Y noche será el día que será el día”.

Benito Juárez

Desde “siempre” cada acto electoral que se aproxima desata al interior de la izquierda un debate invariablemente cargado de posicionamientos repetidos, según sea la fracción de izquierda que se trate. Diversidad que intencionadamente y por cuestiones de espacio clasificamos en dos grandes grupos, soslayando las diferencias y matices existentes entre unos y otros que un análisis sesudo merecería: reformistas y radicales. Por el mismo condicionante de espacio, las opciones ante las elecciones optamos por dividirlas en dos grupos visualizantes: participar o no de las elecciones. De la izquierda reformista no resta nada por agregar, pues su convencimiento es tal en el sentido de que es posible llegar al socialismo por sucesivas reformas del estado burgués que por coherencia identitaria están obligados a participar en cuanta elección proponga el enemigo de clase, la burguesía. Por ellos, Lenin se sintió obligado a señalar:

Sólo los bribones o los tontos pueden creer que el proletariado debe primero conquistar la mayoría en las votaciones realizadas bajo el yugo de la burguesía, bajo el yugo de la esclavitud asalariada, y que sólo después debe conquistar el Poder. Esto es el colmo de la estulticia o de la hipocresía, esto es sustituir la lucha de clases y la revolución por votaciones bajo el viejo régimen, bajo el viejo Poder.[1]

En cuanto a las opciones radicales también consideramos posible la diferenciación en dos posturas: los que de plano y siempre se niegan a participar en elecciones –salvo las sindicales-, y los que en determinadas circunstancias se avienen a participar. Generalmente, cuando participan, es meramente formal. Para ambas posiciones Lenin supo decir algo y viene a cuento refrescar lo dicho para cada uno de quienes se encuadran en las posturas señaladas. Para los primeros, siguiendo al Revolucionario, los llamaremos “comunistas de izquierda”, escribe:

Con el mayor desprecio y la mayor ligereza a la pregunta sobre su negación a participar de las elecciones burguesas responden negativamente. ¿Sus argumentos? “…debe rechazarse categóricamente todo retorno a las formas de lucha parlamentaria, que histórica y políticamente han caducado…” Esto está dicho con una pretensión ridícula y es una falsedad evidente. ¡Retorno al parlamentarismo! ¿Quizás ya existe una Republica soviética?¡No parece así! ¿Cómo, entonces, puede hablarse de “retorno”? ¿No es acaso una frase vacía?El parlamentarismo “históricamente ha caducado”. Esto es cierto en el sentido de la propaganda.
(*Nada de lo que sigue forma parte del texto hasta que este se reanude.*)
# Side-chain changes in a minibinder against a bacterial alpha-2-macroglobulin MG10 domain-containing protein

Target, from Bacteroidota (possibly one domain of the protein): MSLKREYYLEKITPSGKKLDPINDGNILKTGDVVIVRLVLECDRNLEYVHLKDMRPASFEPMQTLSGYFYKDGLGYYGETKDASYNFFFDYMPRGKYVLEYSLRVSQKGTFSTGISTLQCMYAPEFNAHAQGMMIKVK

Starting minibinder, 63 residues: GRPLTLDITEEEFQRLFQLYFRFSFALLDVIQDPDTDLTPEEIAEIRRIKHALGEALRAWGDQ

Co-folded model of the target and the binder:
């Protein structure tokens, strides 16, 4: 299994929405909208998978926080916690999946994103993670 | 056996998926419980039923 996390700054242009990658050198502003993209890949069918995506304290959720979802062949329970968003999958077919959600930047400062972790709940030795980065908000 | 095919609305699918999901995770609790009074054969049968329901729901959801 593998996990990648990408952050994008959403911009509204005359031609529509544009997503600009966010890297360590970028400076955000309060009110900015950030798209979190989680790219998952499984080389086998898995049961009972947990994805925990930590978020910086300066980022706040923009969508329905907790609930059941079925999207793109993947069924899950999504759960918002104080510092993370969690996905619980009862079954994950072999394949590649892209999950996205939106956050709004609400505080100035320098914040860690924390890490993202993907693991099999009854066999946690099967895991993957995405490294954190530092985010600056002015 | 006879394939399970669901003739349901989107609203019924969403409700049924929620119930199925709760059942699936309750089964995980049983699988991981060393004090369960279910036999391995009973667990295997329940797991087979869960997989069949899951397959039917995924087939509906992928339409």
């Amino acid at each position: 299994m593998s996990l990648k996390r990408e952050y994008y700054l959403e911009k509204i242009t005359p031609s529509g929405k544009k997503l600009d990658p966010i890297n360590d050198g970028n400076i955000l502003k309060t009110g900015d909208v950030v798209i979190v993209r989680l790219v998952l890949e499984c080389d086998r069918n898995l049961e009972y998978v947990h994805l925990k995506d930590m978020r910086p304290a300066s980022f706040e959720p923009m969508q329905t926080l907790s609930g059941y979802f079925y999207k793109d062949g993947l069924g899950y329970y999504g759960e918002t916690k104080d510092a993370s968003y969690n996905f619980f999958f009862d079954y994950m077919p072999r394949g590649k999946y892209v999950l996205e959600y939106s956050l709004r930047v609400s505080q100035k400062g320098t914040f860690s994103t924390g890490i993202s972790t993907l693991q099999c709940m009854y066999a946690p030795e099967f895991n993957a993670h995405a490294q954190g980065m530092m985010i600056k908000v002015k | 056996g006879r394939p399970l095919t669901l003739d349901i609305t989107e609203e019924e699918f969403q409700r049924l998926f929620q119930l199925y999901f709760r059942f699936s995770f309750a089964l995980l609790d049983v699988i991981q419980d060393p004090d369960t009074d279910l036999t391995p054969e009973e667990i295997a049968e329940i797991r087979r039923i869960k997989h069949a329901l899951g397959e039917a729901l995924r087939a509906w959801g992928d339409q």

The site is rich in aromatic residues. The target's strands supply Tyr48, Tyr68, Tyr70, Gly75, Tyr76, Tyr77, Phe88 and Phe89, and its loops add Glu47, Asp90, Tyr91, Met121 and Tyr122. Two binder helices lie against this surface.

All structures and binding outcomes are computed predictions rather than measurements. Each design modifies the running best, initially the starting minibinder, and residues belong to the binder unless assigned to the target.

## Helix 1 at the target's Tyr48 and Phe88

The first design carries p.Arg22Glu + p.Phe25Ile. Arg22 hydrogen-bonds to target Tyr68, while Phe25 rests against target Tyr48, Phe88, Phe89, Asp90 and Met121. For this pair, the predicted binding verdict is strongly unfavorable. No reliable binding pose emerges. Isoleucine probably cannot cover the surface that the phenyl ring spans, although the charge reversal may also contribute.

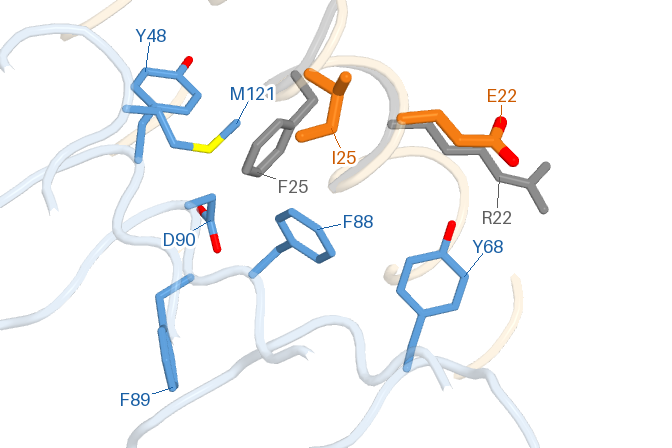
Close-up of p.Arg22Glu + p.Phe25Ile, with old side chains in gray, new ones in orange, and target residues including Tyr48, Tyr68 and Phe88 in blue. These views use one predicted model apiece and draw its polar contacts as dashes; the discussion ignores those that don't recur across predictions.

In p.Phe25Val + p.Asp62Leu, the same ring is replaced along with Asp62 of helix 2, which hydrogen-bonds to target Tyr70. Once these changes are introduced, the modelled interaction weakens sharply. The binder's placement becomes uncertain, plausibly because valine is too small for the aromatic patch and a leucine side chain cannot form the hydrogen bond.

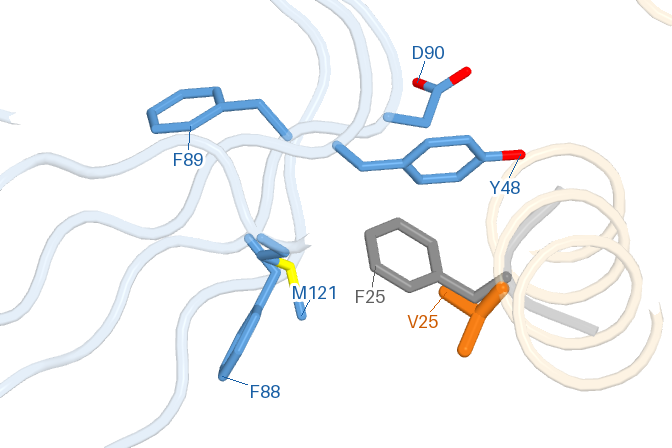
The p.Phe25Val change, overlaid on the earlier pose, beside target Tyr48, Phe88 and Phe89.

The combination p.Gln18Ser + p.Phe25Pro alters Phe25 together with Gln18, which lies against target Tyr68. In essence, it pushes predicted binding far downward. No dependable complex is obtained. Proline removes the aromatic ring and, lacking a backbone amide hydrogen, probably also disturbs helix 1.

Nadie ignora, sin embargo, que de ahí a superarlo en la práctica media una distancia inmensa.¿Ha “caducado políticamente” el parlamentarismo? Esto es algo muy diferente. Si fuera cierto, la posición de los de “izquierda” sería firme. Pero tiene que ser probado con un análisis muy minucioso, y los “de izquierda” ni siquiera saben como abordar la cuestión.[2]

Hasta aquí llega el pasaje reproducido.